Casa Summavielle, na rua Monsenhor Vieira de Castro, onde Laura Summavielle viveu com seu marido e numerosa prole |
Sempre que se assinalava a data comemorativa do 5 de Outubro, Laura pendurava na sacada da sua habitação a bandeira nacional, mesmo nos momentos mais adversos, como sucedeu por altura do sidonismo (1918).
Laura Summavielle pertenceu à Cruzada das Mulheres Portuguesas, tendo sido dirigente da subcomissão de Fafe.
Durante a I Grande Guerra Mundial, promoveu projectos de assistência às crianças e às mulheres.
Isabel Cluny, no Dicionário Feminino (séculos XIX e XX), escreveu que Laura Summavielle “parece ter-se empenhado bastante neste trabalho, cuja vertente de assistência social deixava antever a propaganda feminina republicana”.

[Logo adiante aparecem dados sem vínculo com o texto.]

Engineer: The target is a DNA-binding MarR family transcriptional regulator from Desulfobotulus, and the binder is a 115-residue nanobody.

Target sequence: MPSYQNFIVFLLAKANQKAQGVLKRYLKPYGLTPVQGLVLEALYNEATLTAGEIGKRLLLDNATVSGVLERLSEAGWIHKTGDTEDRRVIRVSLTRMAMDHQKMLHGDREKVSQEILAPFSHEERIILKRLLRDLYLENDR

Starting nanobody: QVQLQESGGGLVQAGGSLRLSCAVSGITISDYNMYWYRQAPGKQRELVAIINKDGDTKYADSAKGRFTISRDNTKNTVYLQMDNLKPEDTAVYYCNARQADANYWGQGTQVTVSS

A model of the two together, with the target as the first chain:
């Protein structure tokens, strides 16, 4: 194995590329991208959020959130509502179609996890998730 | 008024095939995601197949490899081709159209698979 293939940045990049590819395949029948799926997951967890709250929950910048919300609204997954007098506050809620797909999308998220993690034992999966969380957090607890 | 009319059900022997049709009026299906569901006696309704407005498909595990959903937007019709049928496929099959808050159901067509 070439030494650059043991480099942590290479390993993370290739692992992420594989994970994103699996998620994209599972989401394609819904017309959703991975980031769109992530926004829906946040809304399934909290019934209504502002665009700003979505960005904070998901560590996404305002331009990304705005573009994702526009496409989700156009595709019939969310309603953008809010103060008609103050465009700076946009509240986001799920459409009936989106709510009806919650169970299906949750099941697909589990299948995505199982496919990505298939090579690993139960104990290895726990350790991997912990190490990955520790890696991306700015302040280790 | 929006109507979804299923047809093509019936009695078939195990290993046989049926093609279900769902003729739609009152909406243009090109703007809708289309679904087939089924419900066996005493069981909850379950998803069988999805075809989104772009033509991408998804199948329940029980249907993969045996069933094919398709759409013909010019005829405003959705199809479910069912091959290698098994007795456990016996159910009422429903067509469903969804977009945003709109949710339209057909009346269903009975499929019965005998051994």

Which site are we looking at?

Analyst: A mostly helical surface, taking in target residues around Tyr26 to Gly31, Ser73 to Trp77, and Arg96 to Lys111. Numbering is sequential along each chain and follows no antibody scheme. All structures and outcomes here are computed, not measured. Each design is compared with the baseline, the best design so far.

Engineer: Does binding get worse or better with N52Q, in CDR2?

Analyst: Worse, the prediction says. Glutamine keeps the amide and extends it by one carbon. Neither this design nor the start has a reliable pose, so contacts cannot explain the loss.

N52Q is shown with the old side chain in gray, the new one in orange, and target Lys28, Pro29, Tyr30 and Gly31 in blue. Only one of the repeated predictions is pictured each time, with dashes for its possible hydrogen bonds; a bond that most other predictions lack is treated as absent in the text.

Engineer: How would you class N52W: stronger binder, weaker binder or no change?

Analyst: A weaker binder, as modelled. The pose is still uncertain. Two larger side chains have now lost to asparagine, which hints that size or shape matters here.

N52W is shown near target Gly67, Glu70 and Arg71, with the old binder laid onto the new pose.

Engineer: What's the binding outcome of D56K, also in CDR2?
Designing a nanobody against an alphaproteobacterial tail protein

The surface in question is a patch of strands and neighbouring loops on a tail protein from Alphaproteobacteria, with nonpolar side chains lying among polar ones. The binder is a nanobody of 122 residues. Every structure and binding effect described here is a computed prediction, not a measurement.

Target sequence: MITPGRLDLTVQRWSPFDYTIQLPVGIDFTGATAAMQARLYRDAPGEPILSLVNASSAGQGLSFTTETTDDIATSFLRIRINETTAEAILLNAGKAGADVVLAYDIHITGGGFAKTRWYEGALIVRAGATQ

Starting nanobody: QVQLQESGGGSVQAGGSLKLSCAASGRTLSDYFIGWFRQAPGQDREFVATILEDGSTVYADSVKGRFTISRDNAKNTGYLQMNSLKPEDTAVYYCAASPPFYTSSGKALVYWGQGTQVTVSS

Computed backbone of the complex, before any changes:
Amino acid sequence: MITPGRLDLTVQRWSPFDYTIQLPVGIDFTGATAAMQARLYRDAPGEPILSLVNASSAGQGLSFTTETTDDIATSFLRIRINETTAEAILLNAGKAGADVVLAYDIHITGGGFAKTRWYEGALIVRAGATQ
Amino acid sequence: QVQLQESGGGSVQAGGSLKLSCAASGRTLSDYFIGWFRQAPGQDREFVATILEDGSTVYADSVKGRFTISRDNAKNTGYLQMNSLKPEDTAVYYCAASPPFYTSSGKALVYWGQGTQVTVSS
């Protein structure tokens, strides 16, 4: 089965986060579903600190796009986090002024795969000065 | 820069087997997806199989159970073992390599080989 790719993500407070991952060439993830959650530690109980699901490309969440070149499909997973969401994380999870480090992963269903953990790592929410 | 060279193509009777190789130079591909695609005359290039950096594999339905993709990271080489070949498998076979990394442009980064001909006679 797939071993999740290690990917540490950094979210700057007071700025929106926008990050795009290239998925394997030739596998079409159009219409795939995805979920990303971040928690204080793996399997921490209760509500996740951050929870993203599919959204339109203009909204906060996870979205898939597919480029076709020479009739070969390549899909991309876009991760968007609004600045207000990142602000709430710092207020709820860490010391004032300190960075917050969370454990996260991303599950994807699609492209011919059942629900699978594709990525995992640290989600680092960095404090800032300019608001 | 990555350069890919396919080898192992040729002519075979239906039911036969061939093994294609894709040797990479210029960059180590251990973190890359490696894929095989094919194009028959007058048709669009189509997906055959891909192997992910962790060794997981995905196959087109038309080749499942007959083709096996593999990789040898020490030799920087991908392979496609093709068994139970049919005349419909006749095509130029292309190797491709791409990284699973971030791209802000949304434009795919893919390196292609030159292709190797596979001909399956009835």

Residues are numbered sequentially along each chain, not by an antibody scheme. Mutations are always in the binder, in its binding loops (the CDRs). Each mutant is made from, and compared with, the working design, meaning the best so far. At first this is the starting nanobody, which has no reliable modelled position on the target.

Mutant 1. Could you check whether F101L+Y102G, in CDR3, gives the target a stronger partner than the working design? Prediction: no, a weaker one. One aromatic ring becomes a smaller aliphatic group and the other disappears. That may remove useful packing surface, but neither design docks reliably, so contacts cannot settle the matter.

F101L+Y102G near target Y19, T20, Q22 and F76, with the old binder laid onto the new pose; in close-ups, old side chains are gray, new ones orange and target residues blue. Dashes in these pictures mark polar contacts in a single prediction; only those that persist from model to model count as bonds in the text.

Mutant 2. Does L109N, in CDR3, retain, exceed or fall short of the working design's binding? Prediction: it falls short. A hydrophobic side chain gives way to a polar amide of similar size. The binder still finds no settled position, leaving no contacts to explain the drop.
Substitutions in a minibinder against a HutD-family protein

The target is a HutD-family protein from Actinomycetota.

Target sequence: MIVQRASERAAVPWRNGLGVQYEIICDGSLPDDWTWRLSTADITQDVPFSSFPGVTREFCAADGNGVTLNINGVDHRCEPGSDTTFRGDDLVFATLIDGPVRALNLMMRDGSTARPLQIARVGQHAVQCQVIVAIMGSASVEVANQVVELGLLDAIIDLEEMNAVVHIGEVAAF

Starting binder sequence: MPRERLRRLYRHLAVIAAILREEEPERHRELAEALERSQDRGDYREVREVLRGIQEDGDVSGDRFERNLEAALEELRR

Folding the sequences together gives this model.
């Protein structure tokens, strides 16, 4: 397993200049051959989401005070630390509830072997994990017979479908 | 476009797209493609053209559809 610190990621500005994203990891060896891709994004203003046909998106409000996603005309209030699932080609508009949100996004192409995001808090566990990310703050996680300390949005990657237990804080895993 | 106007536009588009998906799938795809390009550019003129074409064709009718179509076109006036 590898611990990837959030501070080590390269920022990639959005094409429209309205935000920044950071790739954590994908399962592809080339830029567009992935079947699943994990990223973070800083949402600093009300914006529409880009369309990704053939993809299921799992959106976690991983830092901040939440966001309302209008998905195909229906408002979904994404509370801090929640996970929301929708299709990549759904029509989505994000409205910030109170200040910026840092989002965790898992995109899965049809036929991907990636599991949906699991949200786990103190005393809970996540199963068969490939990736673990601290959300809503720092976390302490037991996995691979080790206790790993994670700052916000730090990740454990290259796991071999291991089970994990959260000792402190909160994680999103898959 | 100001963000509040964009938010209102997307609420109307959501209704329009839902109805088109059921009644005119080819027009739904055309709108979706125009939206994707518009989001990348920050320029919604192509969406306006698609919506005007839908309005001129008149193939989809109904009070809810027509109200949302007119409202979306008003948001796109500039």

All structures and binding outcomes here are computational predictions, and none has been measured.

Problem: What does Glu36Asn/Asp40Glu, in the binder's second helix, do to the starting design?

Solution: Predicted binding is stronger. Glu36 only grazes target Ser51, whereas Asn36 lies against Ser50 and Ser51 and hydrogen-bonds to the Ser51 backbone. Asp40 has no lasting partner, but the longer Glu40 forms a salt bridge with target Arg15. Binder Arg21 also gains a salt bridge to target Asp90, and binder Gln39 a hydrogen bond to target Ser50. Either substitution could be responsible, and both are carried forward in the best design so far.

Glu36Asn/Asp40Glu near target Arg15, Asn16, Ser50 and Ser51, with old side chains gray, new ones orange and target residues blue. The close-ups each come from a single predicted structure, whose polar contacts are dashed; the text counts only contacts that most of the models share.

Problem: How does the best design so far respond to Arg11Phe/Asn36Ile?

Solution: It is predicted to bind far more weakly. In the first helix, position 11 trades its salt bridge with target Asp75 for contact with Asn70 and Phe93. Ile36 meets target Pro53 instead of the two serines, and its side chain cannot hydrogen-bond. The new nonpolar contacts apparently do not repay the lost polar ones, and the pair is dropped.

Laura Summavielle manteve-se intransigente na defesa dos ideais republicanos, mesmo durante o Estado Novo, em que não deixou de exigir o seu direito de voto nas eleições presidenciais e continuou a hastear bandeiras republicanas na sacada da sua residência e no Teatro-Cinema, em frente, ambos na rua Monsenhor Vieira de Castro.
Traseiras da mesma belíssima casa brasileira, edificada em 1862 |
Altruísta e bairrista, amante da sua terra, forneceu, de uma pereira que possuía no lugar de Pardelhas, toda a pedra para acabar de levantar a Igreja Nova de S. José, que como se sabe começou em 1895 e apenas foi sagrada em 1961. Isto, além dos donativos que deu para a mesma igreja, e que terão sido vultosos.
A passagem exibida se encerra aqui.